In August 2002, he bought a weekly newspaper in Tombstone, Arizona, legendary site of the shootout at the O.K. Corral. In October of that year, his paper issued a "call to arms" to protect us from the alien invasion from the south. In December 2002, he issued a challenge: "I dare the President of the United States to arrest me". He also warned federal authorities "not to interfere".

Needless to say, he was arrested in January 2003. Although he claimed he was hiking at the time, he was detained for carrying a loaded weapon on national park land, and was accused of "hunting for Mexicans" inside the park. Among his posessions were walkie-talkies, a police scanner, a camera, and what appeared to be a toy plastic figure of Wyatt Earp on his horse.

He claims that he was targeted because of his political activism and that the arresting officer, who was Hispanic, said "we don't like your kind". Gee, imagine that. An Arizona backcountry law enforcement officer speaking her mind. Whodathunkit?

In 2003 he issued a "message to the world", warning: "Do not attempt to cross the border illegally; you will be considered an enemy of the state; if aggressors attempt to forcefully enter our country they will be repelled with force if necessary!"

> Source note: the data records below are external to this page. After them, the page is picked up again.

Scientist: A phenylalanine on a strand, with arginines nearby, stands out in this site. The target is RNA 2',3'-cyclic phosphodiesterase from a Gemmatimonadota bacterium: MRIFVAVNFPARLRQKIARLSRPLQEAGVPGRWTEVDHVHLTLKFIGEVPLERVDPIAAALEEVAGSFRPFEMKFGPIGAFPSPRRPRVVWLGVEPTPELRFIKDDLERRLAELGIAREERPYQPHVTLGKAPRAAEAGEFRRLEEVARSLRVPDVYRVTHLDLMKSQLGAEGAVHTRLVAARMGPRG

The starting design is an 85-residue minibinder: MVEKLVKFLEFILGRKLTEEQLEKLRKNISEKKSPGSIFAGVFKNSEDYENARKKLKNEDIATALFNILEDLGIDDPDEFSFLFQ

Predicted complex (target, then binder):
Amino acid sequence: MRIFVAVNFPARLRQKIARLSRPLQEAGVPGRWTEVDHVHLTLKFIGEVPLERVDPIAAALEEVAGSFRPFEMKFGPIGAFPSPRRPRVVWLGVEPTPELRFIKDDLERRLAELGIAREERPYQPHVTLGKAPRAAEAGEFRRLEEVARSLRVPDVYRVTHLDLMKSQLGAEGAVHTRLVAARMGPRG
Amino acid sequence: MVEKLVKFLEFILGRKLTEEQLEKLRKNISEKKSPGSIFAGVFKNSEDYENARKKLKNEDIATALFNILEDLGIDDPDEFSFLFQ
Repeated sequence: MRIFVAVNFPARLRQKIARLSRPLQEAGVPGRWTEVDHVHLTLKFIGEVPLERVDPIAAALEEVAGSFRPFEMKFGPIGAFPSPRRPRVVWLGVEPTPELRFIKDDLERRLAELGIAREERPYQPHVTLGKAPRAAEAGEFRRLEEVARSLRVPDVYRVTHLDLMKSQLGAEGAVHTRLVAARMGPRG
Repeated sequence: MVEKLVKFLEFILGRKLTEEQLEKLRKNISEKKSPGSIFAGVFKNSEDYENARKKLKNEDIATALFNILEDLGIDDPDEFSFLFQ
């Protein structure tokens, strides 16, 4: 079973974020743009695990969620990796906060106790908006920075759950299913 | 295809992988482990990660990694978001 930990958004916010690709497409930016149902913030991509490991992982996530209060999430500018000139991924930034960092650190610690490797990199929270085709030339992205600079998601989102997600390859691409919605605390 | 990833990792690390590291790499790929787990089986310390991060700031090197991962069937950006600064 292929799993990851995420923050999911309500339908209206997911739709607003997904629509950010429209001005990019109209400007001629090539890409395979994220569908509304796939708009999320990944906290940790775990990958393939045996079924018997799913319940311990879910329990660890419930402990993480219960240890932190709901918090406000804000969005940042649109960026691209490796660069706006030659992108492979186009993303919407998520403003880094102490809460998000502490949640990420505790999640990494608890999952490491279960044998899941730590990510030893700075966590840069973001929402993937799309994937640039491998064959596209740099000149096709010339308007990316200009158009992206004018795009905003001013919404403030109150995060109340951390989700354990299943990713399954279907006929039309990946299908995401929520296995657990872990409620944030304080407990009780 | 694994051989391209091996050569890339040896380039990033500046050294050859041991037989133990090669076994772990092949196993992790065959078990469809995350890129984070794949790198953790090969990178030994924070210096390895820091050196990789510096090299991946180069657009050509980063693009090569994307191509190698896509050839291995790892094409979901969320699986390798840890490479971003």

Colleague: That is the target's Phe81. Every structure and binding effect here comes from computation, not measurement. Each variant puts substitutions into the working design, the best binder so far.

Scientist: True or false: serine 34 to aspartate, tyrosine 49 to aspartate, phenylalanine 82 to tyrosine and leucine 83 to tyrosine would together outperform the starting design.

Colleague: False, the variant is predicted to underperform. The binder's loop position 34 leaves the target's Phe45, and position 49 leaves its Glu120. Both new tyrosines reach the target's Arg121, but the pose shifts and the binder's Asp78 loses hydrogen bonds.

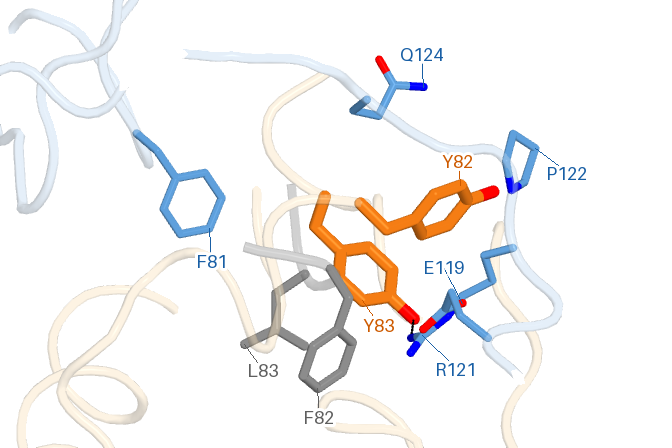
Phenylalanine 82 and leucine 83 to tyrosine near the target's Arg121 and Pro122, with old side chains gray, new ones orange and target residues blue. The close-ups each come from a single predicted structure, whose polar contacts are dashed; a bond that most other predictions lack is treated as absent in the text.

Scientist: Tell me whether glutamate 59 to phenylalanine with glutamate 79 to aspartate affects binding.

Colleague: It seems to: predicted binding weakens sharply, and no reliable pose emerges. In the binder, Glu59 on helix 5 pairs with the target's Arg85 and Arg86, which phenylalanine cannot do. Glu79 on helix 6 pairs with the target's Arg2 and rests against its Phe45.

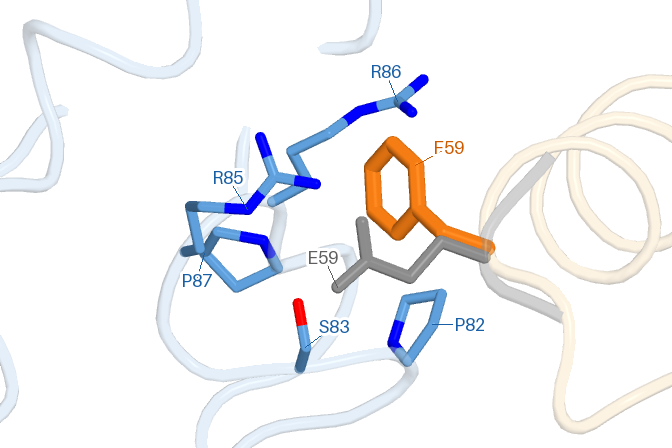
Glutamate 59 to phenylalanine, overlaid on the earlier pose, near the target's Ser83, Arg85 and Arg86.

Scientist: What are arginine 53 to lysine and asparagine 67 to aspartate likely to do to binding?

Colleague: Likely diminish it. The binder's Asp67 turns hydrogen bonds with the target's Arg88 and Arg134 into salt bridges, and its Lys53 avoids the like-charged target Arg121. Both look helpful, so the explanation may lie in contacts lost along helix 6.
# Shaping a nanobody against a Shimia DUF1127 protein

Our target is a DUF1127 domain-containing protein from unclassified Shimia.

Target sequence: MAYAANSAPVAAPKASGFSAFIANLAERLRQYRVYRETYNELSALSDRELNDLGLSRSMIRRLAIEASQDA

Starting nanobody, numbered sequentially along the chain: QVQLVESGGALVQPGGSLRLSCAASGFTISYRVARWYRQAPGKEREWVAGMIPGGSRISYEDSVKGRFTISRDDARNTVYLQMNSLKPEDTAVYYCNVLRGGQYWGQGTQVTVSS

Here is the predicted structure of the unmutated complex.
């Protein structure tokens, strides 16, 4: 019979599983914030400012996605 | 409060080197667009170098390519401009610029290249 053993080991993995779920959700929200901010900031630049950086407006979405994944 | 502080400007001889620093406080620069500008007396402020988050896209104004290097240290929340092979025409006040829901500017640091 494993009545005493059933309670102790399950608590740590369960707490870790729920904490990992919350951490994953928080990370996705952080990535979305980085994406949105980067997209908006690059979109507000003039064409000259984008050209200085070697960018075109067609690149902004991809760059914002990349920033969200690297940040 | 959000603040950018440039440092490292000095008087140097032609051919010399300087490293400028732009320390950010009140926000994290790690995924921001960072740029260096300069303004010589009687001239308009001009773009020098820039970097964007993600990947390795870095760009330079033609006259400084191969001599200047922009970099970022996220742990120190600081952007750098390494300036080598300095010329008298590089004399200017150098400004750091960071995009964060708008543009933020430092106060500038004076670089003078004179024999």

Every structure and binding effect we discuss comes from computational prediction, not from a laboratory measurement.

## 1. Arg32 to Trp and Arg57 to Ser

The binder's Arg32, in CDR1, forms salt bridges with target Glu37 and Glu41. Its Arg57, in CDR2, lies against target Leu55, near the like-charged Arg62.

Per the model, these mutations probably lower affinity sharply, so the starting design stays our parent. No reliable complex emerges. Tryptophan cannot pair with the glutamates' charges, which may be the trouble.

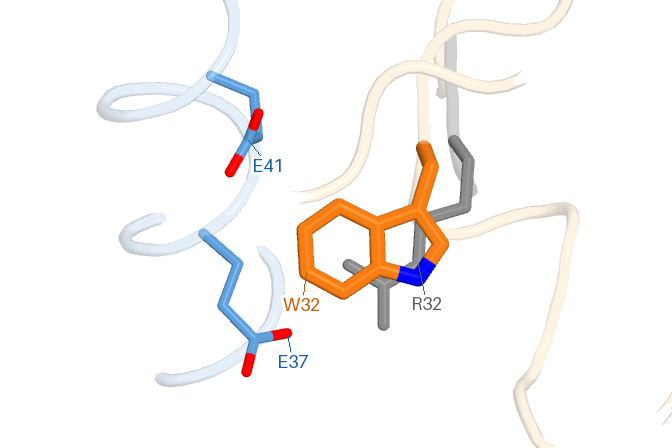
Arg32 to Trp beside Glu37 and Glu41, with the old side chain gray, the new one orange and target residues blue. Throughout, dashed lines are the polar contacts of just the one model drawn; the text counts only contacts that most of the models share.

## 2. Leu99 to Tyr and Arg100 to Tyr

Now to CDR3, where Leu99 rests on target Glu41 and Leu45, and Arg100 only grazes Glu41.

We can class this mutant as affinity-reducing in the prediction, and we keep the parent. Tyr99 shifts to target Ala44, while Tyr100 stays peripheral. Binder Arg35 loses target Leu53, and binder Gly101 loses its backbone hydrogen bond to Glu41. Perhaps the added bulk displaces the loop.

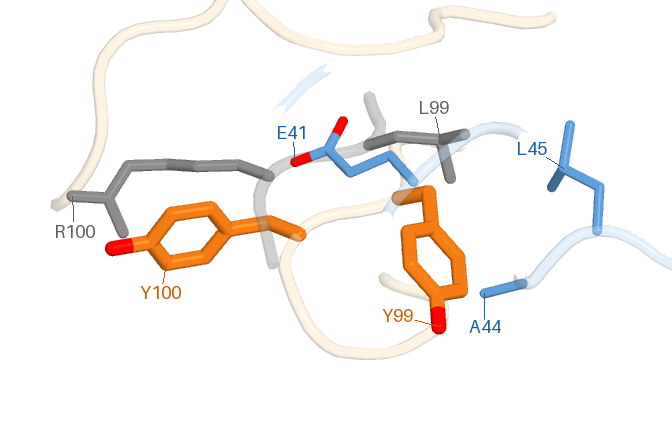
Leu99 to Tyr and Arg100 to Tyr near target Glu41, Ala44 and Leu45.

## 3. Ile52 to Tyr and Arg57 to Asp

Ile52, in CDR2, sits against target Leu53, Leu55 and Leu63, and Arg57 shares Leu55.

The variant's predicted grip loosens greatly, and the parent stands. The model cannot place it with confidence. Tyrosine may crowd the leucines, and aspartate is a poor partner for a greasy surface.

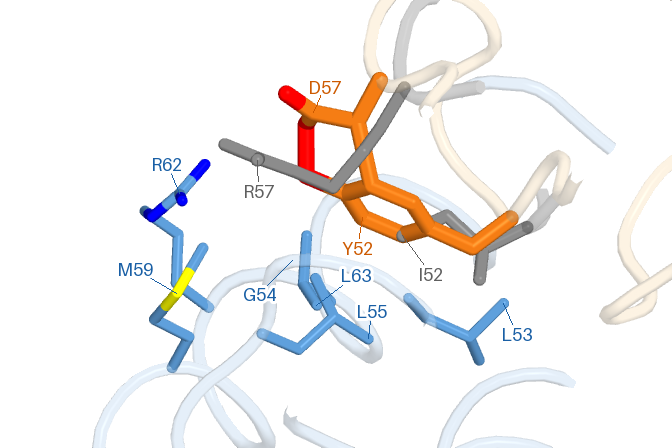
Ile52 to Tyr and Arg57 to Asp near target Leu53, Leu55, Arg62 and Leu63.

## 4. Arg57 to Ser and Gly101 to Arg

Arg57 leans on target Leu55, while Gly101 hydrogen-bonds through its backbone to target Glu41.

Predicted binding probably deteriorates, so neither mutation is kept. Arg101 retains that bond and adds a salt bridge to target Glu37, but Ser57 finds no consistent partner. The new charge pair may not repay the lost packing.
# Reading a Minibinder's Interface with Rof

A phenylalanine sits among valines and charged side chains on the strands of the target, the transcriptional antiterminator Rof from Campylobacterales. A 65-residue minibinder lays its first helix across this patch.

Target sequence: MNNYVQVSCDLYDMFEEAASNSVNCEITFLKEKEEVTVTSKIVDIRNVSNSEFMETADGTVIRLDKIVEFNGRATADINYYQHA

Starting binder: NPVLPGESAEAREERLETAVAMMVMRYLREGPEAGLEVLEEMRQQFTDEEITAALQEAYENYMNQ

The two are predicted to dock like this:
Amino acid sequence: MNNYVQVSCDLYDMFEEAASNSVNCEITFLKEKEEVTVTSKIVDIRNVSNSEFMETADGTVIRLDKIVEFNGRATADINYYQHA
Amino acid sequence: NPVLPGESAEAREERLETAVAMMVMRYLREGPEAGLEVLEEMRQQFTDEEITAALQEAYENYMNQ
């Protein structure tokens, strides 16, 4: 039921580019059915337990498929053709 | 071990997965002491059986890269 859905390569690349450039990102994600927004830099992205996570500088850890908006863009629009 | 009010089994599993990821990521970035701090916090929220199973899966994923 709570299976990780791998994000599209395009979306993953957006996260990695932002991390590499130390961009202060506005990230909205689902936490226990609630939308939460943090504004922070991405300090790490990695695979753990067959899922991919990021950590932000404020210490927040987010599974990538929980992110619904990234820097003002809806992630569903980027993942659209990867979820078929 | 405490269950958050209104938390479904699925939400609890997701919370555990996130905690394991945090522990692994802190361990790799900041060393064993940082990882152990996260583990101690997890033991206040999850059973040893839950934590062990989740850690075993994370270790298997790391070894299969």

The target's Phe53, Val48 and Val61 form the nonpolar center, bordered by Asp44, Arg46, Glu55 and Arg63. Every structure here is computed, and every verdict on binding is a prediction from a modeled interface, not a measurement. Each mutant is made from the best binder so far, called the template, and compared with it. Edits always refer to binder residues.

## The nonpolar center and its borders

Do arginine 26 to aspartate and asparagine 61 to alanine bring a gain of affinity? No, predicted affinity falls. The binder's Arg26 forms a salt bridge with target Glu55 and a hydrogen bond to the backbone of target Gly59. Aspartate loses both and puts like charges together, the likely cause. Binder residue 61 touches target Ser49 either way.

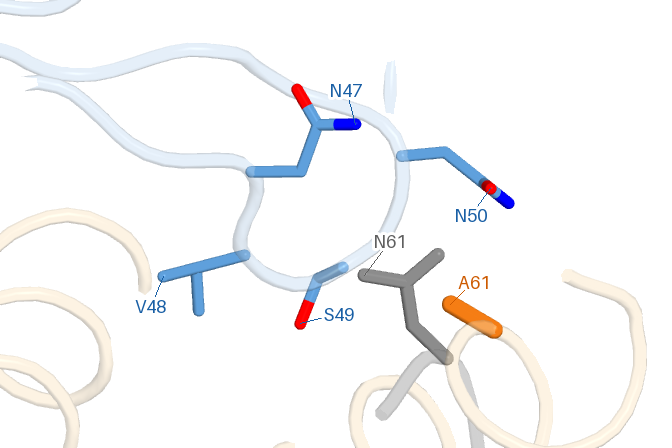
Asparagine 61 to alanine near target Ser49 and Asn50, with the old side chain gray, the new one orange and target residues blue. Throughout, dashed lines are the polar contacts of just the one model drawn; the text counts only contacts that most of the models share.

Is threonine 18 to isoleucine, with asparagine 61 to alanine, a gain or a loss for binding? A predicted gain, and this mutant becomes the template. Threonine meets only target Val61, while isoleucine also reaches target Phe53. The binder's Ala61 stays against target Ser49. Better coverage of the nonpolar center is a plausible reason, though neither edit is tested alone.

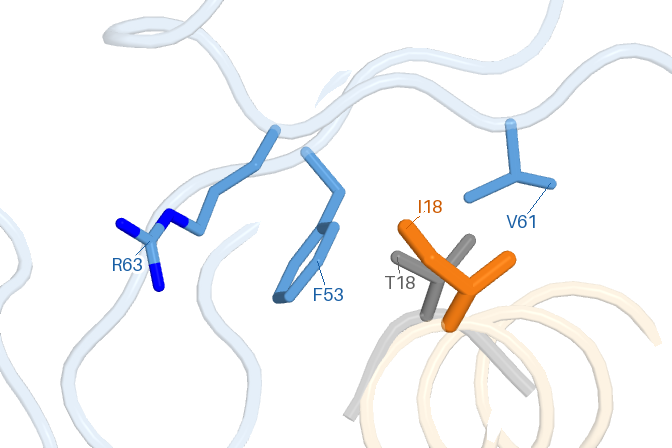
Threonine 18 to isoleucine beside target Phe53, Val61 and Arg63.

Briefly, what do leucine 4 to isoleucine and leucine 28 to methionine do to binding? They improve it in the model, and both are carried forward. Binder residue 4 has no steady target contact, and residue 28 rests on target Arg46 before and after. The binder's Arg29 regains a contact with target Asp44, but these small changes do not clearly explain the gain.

Which brings us to our vacation tip of the day. If you were planning on visiting southern Arizona during April this year, you might want to choose another destination. There's a plan afoot to man the borders with volunteers to apprehend border crossers beginning April 1st and lasting throughout the month. Chances are there will be more media there than volunteers, and fewer still illegal immigrants. But if any incidents do occur, there'll be shooting aplenty, both with firearms and cameras.

To the Arizona tourism industry - I'm sorry. But when your industry and culture promotes violence, you gotta expect this. Sure, shootout re-enactments attract crowds. But if they also attract the kind of people who want to act out their fantasies in real live shootouts, is that really a good thing for your economy? Just a thought.